Blevins walked back into the room rubbing his thigh with his fist. “Damned ox! Rutledge, did you say? From the Yard? What do they want? Is it about the priest’s murder?” As Rutledge nodded, Blevins bent to pick up papers that had fallen from the desk to the floor. He added, “Well, you’re just in time.” He jerked his head toward the rear of the station, where the protests and curses marked the location of a holding cell. “That’s our man. At least there’s every likelihood it is. He was the Strong Man at the bazaar. Quite an act, pulling a line of carriages against a team of horses, picking up a bench with two young ladies seated at either end, defying ordinary men to lift his iron weights. Very popular with the young people, engaging personality, they tell me. Name’s Walsh.”
It had been simple theft after all. “What connects him with the priest?” Rutledge felt like hell, his mind refusing to function, while his lungs burned.
“Circumstantial evidence so far. Mrs. Wainer was quite put out when she found Walsh wandering about in the rectory on the day of the bazaar looking—he said—for water to wash up. She sent him away with a flea in his ear. Fortunately, later on she remembered what had happened and told Sergeant Jennings. And when the police in Swaffham caught up with him at a fair there, he had a new cart for his gear. We’ve just brought him in, as a matter of fact.”
“Nothing suspicious in a new cart, surely?” The fire was subsiding.

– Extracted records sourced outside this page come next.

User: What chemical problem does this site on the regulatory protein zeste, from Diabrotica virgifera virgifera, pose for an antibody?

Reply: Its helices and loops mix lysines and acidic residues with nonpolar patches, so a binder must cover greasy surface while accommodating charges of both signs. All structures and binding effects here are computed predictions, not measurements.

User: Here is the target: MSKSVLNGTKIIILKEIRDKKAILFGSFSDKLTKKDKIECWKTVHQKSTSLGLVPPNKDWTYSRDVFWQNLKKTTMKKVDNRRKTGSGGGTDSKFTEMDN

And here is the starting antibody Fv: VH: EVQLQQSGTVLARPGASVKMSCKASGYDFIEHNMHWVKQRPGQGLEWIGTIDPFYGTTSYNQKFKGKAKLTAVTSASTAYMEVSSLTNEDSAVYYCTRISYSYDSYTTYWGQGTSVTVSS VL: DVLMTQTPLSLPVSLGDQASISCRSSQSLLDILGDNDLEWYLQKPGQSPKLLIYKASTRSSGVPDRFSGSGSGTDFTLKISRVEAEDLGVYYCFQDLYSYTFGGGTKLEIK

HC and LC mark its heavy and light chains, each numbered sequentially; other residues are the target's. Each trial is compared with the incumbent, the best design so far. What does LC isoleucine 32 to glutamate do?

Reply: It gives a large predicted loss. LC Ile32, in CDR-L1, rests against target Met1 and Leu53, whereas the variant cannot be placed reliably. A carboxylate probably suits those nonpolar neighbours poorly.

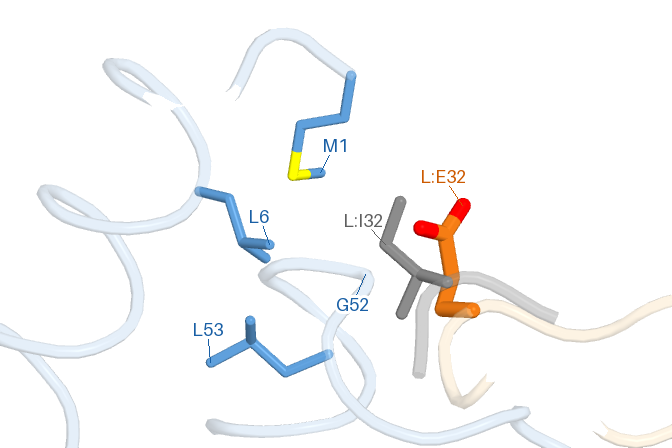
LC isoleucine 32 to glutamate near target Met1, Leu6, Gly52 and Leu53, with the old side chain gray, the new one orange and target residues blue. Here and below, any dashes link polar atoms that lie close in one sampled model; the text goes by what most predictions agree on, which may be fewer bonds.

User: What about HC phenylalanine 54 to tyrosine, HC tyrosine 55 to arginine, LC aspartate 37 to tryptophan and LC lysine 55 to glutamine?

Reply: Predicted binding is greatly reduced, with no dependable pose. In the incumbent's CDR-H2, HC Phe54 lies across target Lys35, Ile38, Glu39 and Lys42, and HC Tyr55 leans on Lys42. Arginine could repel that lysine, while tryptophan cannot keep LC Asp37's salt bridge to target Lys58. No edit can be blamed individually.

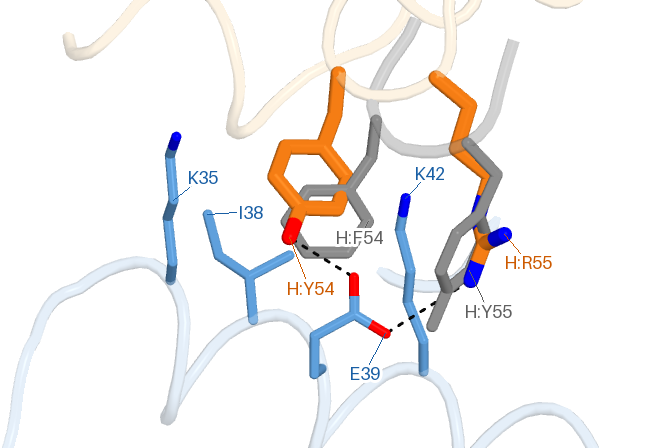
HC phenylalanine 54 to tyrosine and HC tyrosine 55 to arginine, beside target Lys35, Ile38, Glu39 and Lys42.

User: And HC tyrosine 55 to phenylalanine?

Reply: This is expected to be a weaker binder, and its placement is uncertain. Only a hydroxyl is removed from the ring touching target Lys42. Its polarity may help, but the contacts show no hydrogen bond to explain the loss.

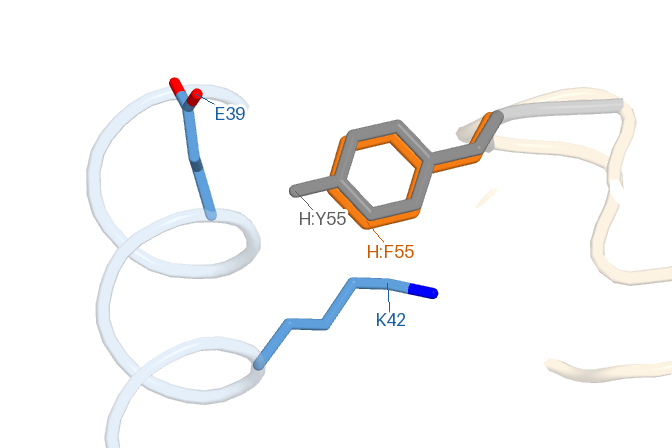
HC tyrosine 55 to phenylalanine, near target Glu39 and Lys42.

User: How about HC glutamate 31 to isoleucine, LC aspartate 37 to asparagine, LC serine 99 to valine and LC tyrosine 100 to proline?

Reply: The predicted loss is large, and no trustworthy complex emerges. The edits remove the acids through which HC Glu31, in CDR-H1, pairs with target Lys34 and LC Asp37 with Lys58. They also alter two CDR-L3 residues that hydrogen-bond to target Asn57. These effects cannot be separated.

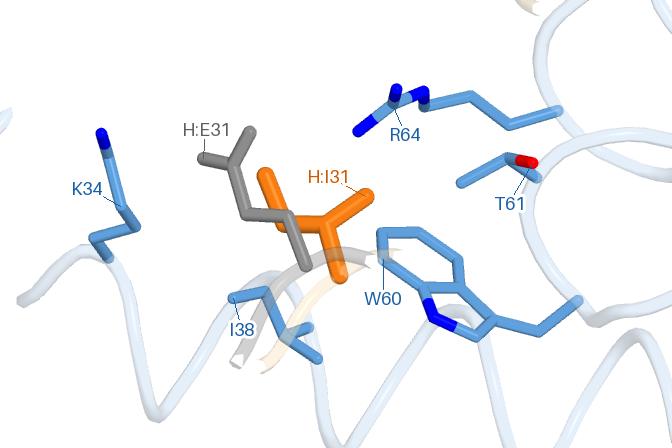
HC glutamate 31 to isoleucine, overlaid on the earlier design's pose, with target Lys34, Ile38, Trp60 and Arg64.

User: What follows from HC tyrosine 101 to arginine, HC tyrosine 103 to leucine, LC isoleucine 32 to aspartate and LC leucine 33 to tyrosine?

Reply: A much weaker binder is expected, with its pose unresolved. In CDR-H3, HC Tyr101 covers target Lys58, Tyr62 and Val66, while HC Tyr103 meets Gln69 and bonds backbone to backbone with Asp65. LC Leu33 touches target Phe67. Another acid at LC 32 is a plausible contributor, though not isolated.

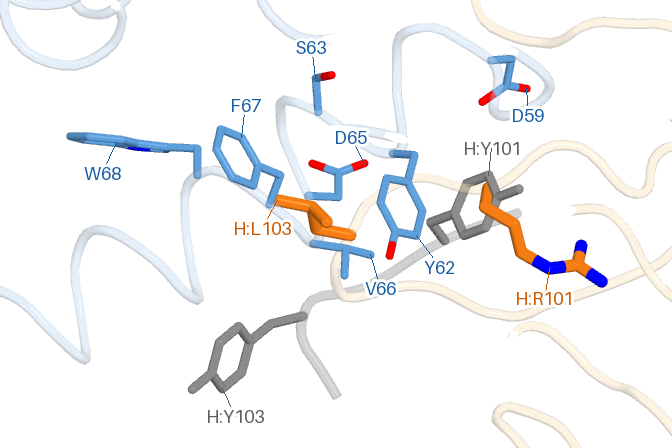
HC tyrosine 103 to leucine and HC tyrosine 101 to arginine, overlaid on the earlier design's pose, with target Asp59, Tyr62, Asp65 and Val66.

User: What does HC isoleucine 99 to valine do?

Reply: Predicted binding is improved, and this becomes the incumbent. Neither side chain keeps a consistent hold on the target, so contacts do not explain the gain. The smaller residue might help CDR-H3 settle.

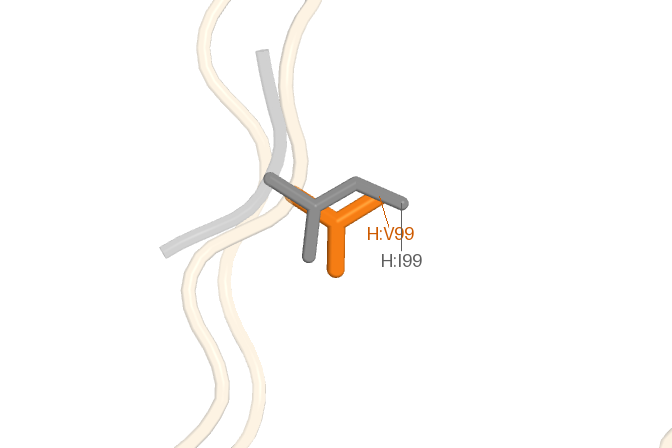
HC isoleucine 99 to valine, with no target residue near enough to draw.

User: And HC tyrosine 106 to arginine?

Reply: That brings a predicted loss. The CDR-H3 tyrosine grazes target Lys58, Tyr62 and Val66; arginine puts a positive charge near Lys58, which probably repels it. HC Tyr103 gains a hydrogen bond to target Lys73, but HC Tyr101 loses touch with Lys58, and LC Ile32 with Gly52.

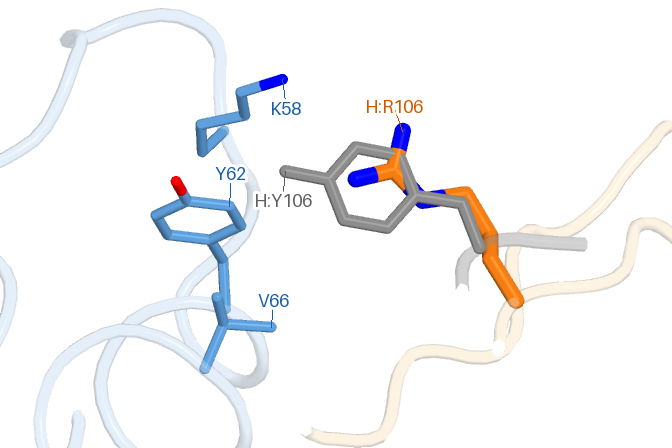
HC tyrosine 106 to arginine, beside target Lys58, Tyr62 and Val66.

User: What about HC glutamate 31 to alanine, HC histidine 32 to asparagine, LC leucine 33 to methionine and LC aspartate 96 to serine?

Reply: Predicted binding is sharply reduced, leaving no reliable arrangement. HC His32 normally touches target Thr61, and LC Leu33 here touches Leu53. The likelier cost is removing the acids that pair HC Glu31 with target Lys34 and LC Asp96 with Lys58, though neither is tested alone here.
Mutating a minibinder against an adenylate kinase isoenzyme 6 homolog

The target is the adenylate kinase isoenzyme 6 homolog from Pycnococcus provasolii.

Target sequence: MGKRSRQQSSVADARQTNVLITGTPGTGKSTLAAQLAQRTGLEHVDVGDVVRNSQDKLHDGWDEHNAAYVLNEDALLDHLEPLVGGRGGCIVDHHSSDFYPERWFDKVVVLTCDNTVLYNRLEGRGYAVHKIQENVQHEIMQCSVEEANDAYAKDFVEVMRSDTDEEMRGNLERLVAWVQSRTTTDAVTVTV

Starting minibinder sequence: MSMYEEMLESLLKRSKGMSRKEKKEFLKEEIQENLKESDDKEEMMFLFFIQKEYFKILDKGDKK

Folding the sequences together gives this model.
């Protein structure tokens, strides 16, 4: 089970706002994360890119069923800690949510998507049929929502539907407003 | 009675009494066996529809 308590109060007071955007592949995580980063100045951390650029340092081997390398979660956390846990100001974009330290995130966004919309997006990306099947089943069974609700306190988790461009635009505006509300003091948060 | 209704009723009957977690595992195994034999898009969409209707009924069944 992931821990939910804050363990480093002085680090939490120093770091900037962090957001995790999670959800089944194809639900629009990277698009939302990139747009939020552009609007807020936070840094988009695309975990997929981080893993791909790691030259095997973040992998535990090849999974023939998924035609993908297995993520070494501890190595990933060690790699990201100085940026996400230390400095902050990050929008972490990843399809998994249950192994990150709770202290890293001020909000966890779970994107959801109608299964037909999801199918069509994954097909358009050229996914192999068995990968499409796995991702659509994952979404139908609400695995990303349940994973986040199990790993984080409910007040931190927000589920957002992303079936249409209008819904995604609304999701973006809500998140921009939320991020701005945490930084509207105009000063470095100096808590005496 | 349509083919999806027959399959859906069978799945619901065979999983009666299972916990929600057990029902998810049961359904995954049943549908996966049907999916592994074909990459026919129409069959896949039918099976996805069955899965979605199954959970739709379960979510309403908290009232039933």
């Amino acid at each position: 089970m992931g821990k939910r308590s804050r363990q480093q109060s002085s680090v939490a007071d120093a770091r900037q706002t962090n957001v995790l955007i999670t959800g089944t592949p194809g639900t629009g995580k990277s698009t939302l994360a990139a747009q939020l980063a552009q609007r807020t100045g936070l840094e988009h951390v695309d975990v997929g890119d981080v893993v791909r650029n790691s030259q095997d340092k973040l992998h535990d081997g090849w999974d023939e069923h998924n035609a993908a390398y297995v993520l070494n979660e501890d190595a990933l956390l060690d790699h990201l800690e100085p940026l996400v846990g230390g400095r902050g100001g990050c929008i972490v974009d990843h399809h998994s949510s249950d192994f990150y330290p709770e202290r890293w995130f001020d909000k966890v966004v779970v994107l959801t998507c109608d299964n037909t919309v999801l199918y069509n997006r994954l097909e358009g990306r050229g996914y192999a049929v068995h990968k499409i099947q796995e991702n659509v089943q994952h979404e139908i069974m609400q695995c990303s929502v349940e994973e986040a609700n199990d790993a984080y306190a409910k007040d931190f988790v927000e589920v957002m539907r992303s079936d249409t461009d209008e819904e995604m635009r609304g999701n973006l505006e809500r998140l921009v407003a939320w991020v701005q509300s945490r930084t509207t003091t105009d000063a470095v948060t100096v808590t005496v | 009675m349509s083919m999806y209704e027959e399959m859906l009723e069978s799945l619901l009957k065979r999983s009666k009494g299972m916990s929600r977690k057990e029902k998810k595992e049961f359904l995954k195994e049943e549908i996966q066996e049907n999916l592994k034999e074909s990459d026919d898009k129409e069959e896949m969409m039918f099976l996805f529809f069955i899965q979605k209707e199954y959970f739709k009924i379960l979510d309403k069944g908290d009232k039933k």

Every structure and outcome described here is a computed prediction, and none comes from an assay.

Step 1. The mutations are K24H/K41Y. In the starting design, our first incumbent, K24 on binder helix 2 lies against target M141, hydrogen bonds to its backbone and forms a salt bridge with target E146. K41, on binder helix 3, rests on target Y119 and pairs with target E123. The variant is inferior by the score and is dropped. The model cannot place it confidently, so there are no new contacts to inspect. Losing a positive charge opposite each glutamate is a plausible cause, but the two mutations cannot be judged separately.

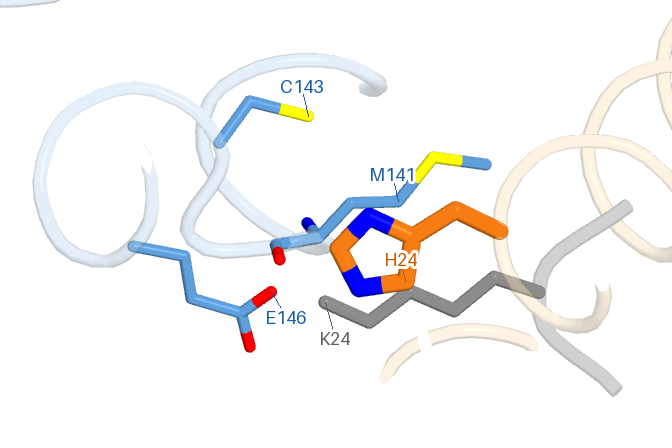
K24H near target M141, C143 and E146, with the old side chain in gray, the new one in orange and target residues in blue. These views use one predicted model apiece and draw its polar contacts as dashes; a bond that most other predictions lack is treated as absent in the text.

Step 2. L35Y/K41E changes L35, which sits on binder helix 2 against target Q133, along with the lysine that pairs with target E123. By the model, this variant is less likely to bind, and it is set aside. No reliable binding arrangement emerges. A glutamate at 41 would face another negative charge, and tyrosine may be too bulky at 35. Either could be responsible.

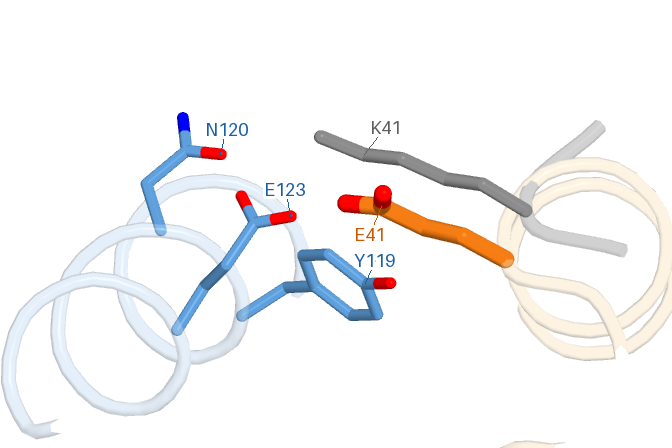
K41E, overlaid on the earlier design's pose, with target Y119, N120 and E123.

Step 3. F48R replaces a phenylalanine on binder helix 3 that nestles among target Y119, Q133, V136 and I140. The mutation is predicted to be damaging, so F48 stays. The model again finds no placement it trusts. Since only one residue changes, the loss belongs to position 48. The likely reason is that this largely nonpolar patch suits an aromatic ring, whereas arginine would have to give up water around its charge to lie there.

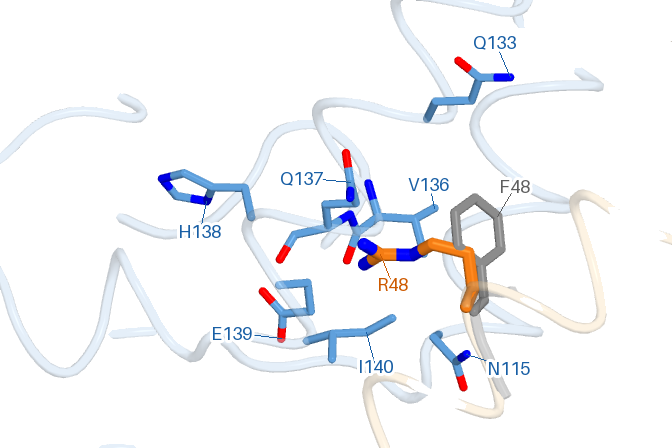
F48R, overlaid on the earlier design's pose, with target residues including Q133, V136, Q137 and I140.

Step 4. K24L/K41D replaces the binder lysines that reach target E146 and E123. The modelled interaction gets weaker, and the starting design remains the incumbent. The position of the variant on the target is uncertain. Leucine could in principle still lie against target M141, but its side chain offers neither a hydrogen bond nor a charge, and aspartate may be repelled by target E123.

“It was paid for two days after the priest was killed. With bits and pieces of bills and coin.” Blevins gestured to the chair vacated so abruptly by the Strong Man, then sat himself down behind the Sergeant’s desk. There was a cut on the heel of his hand, and he stared at it, then at the bloody stain spreading on his cuff. “Damn the bastard! Teeth like steel traps!”
Rutledge took the chair. His chest was settling into a dull ache now. Gingerly testing, he took a deep breath and felt nothing beyond the usual resistance. But the memory of the pain was still fierce. “The sort of money a bazaar takes in, yes. But surely the kind of thing his act brings in as well.”
Blevins glared at him. “Look, we’re just at the beginning of this business. I’ve got men asking questions at the smithy where the new cart was built to see when it was ordered. I’ve got men asking questions about Walsh’s movements the day of the festival here as well as the night Father James was killed. A man that size can’t slink around without being noticed. Half the county force has been given to me for the duration to track the killer down. A local lord has even put up a reward for information leading to an arrest. Father James was well liked. We’re doing the best we can!”
Rutledge rejoined peaceably, “Yes, I can see that. You seem to have the investigation well in hand. Bishop Cunningham was alarmed enough to ask the Yard to see if there was anything we could do. Monsignor Holston will be glad of the news that someone’s in custody.”
“I suppose he will.” Blevins rubbed his eyes tiredly. “He was a friend of Father James’s. Do you want the truth? This is the first reasonable lead we’ve found. And if he didn’t kill the priest—Walsh, I mean—why did he put up such a fight? Here and in Swaffham!”
Because, Hamish pointed out, the man might well have other secrets to keep, unrelated to murder.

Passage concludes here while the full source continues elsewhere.